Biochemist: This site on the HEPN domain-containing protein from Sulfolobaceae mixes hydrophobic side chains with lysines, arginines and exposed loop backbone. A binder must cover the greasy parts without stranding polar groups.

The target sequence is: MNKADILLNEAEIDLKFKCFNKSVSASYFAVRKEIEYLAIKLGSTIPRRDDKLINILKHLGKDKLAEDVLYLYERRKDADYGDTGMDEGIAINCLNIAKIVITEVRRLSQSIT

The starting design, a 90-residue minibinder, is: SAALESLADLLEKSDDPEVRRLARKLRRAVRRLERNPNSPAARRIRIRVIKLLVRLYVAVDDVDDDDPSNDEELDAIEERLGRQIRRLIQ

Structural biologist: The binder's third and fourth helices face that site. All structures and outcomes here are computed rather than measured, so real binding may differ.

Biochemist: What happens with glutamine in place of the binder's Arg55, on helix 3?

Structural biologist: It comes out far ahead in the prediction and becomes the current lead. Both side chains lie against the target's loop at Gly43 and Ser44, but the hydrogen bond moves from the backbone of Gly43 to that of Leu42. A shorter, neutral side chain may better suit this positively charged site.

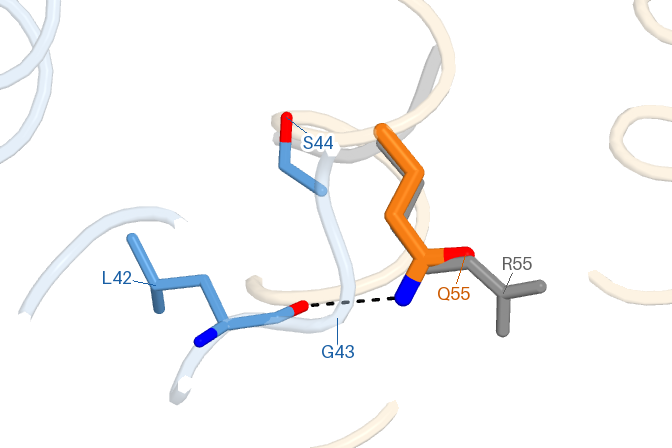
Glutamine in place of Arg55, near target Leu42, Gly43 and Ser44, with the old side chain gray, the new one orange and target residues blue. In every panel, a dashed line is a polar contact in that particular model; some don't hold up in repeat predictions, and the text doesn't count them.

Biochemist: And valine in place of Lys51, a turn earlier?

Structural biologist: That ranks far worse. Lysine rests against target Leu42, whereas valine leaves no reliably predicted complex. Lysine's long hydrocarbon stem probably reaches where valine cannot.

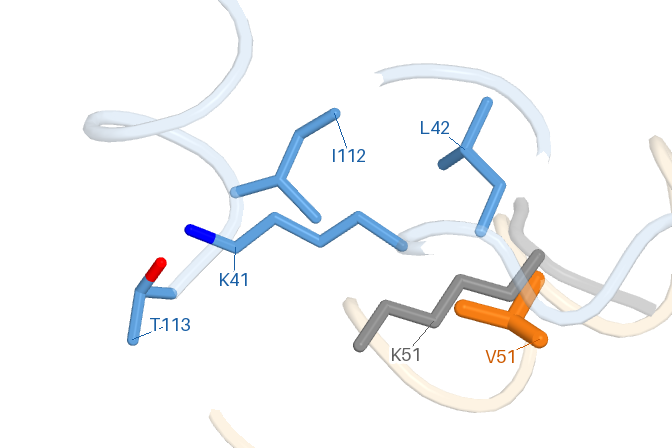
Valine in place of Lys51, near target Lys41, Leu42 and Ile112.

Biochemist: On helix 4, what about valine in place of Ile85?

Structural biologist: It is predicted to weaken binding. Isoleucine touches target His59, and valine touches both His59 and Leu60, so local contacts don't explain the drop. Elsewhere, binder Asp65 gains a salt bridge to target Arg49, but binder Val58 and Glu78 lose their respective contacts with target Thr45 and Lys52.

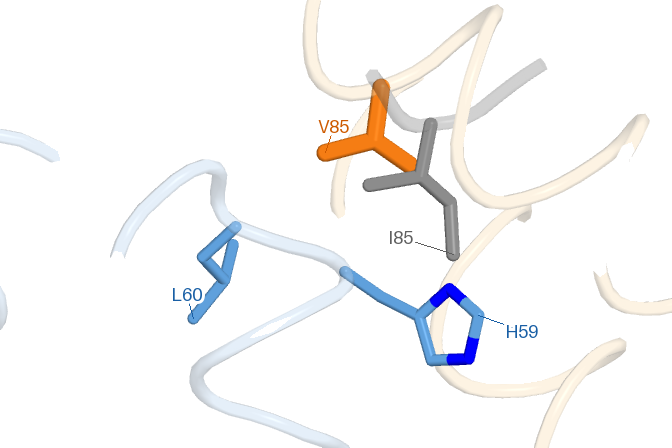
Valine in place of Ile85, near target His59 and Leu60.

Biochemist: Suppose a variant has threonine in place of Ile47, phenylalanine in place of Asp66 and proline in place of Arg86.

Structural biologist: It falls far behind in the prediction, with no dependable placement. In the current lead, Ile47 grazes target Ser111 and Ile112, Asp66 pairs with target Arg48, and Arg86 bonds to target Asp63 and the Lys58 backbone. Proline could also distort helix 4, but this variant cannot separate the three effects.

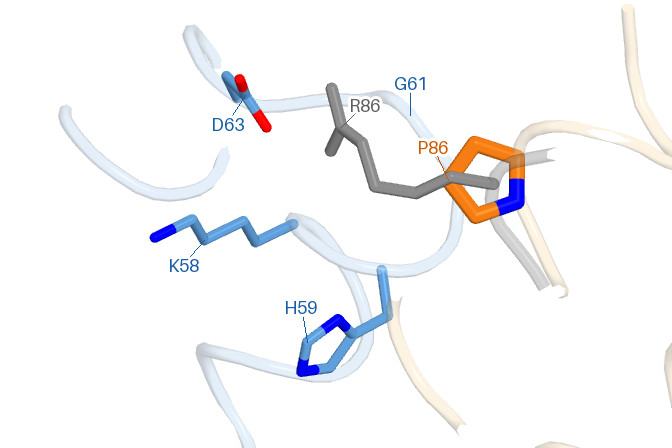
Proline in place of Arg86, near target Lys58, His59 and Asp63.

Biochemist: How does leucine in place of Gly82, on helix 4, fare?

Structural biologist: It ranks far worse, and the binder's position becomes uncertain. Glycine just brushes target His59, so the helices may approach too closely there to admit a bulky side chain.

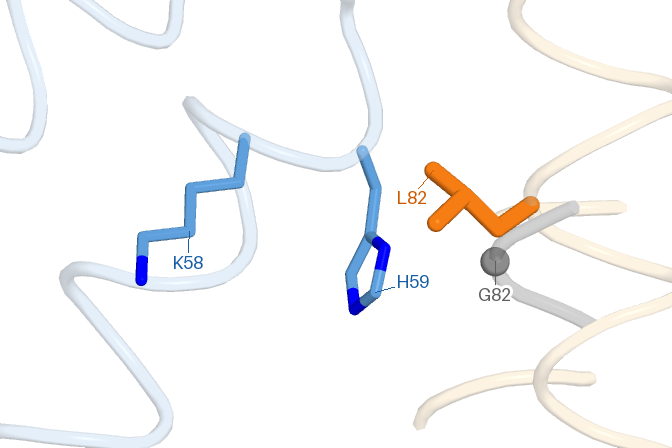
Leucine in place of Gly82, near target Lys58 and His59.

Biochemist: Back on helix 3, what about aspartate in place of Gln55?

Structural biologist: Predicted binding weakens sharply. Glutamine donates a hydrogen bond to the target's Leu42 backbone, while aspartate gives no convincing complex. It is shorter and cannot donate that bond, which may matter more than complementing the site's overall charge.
·····
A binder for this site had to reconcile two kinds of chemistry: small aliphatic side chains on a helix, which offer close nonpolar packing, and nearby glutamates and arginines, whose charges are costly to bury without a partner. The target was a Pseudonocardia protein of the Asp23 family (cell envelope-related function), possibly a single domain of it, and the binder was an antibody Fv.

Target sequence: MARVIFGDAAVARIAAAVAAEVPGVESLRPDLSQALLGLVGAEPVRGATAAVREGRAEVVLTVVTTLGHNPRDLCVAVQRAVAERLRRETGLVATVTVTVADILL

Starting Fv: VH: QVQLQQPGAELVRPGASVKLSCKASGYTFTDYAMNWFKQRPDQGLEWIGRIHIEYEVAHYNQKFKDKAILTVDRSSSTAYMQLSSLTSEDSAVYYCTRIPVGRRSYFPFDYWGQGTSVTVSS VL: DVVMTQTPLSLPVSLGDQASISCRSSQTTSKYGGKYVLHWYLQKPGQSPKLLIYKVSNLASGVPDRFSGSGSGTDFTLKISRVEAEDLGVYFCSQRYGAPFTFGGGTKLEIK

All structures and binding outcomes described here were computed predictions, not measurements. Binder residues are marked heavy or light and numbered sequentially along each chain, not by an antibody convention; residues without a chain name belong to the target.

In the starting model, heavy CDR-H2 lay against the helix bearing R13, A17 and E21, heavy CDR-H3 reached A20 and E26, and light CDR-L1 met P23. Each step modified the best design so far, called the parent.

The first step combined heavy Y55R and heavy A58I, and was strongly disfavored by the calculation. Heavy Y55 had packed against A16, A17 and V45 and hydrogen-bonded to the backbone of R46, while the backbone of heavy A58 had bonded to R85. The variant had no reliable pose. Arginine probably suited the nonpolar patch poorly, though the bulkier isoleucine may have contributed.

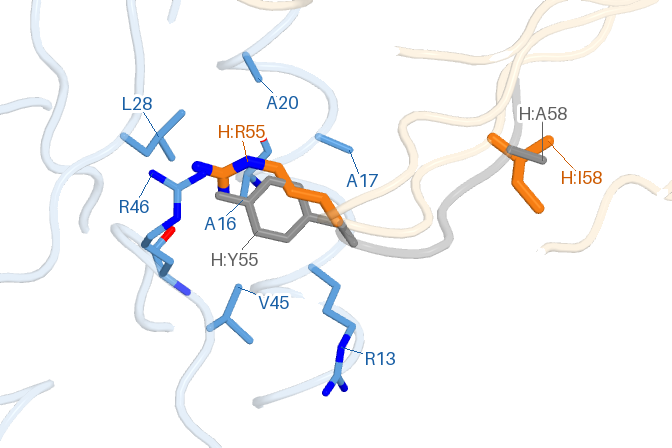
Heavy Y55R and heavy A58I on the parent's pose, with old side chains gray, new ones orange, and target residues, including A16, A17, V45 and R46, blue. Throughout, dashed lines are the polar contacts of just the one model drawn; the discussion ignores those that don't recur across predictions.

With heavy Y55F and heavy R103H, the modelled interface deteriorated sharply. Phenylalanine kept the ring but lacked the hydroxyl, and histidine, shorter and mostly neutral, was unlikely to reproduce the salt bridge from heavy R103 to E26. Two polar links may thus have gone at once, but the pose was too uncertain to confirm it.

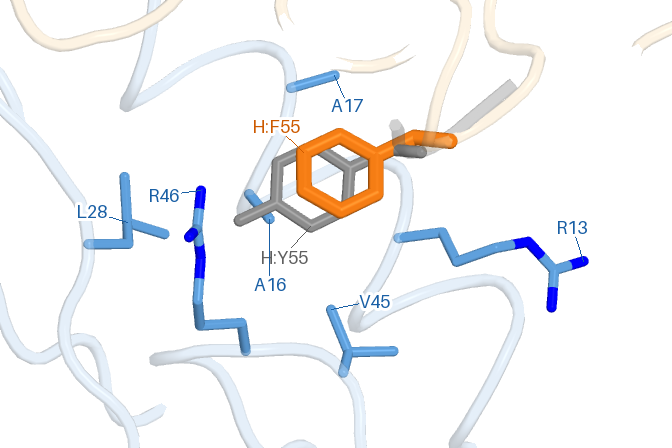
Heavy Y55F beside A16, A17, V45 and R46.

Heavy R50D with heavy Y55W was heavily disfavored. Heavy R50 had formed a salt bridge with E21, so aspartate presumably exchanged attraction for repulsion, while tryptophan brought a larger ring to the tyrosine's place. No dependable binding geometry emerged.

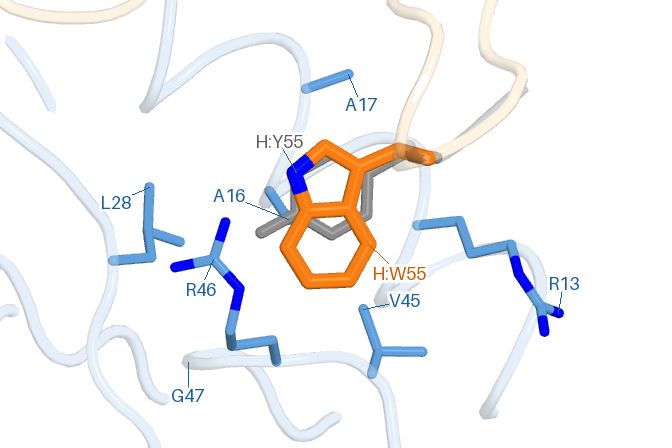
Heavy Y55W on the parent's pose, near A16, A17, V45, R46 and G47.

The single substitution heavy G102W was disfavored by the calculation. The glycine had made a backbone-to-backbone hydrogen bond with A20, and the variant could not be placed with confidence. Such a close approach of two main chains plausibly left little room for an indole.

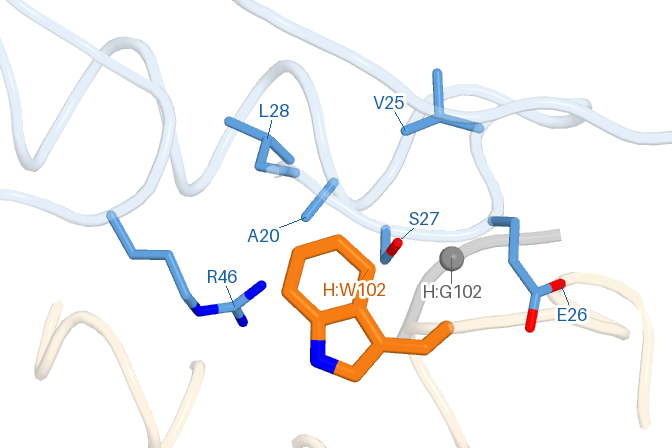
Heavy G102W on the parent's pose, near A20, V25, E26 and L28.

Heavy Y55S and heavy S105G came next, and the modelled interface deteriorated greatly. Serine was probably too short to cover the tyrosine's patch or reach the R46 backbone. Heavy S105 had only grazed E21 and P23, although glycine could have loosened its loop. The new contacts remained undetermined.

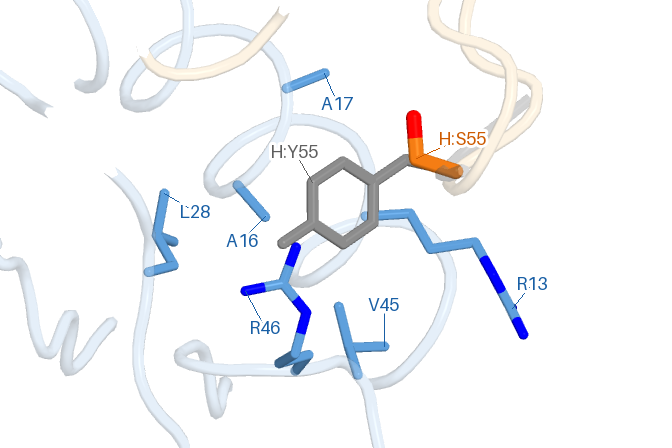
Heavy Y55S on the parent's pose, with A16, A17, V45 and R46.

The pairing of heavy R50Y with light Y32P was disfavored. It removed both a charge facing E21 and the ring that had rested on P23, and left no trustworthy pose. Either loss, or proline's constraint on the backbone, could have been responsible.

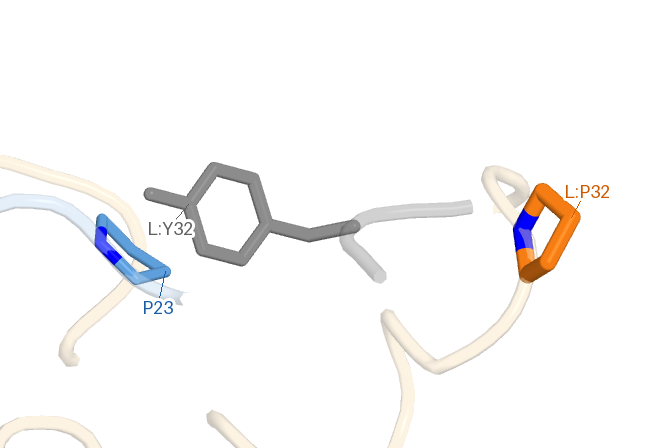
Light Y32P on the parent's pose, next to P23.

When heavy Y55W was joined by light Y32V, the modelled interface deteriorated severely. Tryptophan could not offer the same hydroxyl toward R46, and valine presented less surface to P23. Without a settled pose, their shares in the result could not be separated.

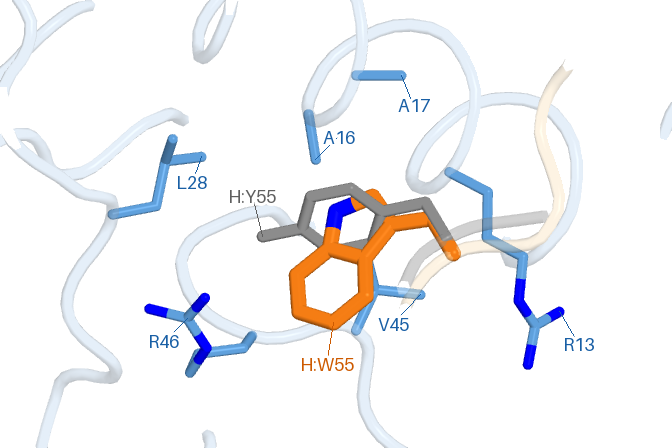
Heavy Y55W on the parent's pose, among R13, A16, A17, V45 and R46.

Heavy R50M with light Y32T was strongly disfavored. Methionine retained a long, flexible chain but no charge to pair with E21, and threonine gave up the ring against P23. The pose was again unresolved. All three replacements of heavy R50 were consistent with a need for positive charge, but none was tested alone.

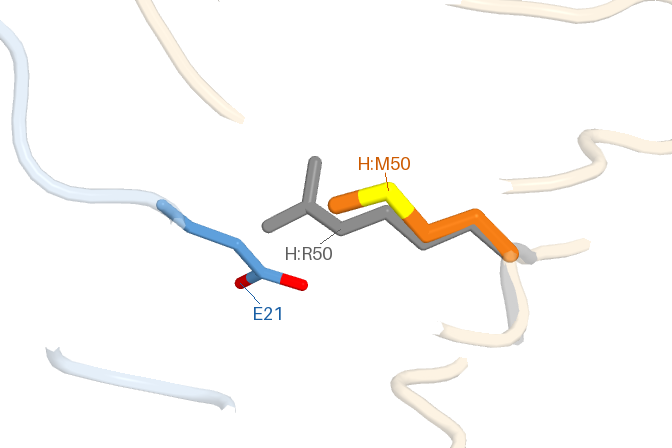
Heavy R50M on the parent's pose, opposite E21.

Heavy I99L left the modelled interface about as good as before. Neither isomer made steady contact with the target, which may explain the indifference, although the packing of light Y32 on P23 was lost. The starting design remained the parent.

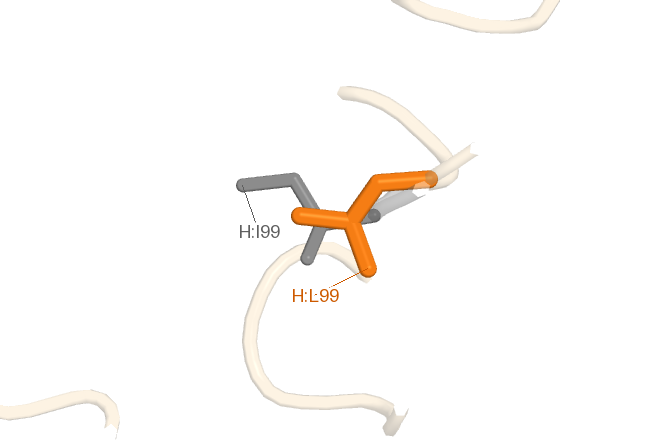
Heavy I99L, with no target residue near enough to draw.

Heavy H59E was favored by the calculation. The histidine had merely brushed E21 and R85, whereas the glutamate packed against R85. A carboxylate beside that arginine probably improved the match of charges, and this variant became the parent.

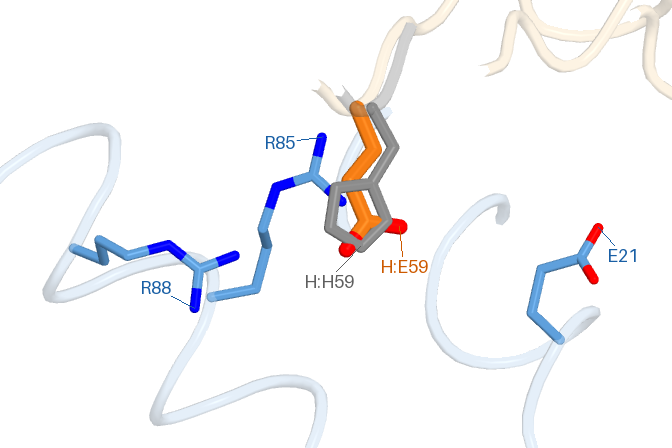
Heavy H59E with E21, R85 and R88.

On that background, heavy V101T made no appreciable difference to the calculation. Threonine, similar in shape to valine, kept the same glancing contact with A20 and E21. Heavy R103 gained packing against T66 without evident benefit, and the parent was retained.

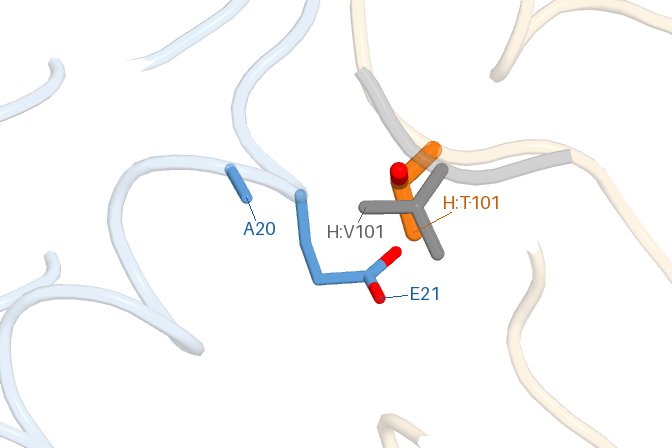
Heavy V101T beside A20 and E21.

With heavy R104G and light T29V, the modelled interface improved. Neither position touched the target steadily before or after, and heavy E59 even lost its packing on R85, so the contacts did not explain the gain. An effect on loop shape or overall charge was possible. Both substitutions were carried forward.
·····
**TASK DIRECTIONS**
Using the listing above, show each line holding the string "than".

**EXPECTED ANSWER**
Structural biologist: The binder's third and fourth helices face that site. All structures and outcomes here are computed rather than measured, so real binding may differ.
Structural biologist: Predicted binding weakens sharply. Glutamine donates a hydrogen bond to the target's Leu42 backbone, while aspartate gives no convincing complex. It is shorter and cannot donate that bond, which may matter more than complementing the site's overall charge.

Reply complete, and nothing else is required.